**Exercise prompt**
Scan the data beneath this task and copy each line that includes "MSRYFFDVDDDGVVQDDQGVELINLHLARNYAVRVAQDCASRHLSEGRNRSVAVSVRDPAGRRILKISLTCVIEDGASAHPLPR".
[Provided records — start]
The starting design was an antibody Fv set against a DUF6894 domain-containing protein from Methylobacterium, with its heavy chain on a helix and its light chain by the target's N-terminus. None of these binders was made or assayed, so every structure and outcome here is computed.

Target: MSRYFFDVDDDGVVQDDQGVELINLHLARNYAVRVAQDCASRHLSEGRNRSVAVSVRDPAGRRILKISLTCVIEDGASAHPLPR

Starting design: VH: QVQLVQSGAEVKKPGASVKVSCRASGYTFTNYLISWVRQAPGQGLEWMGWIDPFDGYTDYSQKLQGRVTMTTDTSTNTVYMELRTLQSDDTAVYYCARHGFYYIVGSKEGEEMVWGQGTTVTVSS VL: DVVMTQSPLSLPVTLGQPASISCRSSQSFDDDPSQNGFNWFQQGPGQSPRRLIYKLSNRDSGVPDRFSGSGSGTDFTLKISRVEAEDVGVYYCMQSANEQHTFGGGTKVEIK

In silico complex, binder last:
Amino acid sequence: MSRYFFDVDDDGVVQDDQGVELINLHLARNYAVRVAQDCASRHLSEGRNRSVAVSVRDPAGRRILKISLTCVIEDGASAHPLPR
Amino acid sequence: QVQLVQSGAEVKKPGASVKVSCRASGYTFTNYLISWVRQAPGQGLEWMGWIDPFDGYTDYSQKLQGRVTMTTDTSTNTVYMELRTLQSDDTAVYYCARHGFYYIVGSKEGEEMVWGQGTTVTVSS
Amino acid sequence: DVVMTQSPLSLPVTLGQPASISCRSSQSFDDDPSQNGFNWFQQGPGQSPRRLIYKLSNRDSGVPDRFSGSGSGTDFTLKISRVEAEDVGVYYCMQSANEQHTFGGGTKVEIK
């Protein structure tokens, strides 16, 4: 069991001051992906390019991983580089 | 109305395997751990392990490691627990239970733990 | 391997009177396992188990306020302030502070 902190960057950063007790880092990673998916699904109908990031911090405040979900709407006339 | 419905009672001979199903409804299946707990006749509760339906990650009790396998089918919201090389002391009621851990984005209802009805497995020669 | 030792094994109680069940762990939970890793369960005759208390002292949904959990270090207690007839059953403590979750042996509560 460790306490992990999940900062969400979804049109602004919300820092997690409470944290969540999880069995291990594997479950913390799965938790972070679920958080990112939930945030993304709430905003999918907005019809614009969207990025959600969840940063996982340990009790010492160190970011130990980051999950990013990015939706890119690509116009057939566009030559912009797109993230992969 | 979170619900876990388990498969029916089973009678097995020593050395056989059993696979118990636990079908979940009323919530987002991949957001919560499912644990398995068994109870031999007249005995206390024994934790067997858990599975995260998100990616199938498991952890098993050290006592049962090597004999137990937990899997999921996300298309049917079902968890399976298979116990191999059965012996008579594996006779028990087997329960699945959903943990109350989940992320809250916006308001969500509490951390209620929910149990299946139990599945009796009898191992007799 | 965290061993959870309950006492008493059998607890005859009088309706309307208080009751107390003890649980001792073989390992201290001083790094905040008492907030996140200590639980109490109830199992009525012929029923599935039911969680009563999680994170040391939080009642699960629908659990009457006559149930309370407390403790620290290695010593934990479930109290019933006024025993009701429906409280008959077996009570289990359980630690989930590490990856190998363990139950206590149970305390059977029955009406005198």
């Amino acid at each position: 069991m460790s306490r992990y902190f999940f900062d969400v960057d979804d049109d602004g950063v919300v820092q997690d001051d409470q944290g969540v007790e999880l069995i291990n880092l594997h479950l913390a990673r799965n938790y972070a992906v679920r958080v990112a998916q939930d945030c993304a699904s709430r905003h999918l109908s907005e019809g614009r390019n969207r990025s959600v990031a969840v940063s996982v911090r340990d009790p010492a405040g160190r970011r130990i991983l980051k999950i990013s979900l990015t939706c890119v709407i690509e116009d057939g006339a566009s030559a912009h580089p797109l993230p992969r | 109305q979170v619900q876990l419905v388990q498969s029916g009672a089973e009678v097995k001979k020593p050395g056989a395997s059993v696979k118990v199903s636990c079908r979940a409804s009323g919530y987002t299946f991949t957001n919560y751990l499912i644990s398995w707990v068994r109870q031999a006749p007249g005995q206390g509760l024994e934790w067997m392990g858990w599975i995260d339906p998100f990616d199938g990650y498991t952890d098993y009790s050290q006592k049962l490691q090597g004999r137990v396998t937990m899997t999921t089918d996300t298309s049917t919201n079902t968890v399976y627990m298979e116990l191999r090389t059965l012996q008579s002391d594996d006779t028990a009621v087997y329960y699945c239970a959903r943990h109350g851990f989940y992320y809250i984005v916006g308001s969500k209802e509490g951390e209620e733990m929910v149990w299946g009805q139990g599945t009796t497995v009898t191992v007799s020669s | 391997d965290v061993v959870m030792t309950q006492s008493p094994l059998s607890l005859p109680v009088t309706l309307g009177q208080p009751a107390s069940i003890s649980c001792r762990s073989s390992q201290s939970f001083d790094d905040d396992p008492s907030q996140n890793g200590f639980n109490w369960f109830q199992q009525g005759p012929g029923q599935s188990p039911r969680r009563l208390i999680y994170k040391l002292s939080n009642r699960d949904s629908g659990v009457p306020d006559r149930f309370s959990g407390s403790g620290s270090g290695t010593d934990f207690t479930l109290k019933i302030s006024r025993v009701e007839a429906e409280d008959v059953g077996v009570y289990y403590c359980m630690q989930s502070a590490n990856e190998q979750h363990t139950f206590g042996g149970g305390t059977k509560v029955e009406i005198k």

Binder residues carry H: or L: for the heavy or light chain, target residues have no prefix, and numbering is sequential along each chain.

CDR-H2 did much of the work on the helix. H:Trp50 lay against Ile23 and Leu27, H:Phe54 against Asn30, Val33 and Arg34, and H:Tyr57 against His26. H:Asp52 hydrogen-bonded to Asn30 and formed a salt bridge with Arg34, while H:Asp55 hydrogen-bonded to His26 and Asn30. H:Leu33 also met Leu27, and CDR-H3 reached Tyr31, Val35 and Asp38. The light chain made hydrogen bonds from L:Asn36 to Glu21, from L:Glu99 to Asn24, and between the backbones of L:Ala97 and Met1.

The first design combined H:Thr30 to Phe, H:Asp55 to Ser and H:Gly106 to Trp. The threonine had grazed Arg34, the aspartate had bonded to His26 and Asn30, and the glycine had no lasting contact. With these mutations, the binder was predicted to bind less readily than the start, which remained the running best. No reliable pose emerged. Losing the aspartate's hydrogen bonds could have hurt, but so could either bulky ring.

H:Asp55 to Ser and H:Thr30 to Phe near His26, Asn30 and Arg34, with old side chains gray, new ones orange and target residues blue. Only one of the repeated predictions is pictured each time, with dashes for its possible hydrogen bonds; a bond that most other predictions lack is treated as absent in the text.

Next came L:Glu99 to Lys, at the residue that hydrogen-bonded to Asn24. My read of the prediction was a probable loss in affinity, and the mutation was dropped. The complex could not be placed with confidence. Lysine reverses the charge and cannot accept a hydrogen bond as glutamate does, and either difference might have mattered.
[Provided records — finish]
**Answer section**
Target: MSRYFFDVDDDGVVQDDQGVELINLHLARNYAVRVAQDCASRHLSEGRNRSVAVSVRDPAGRRILKISLTCVIEDGASAHPLPR
Amino acid sequence: MSRYFFDVDDDGVVQDDQGVELINLHLARNYAVRVAQDCASRHLSEGRNRSVAVSVRDPAGRRILKISLTCVIEDGASAHPLPR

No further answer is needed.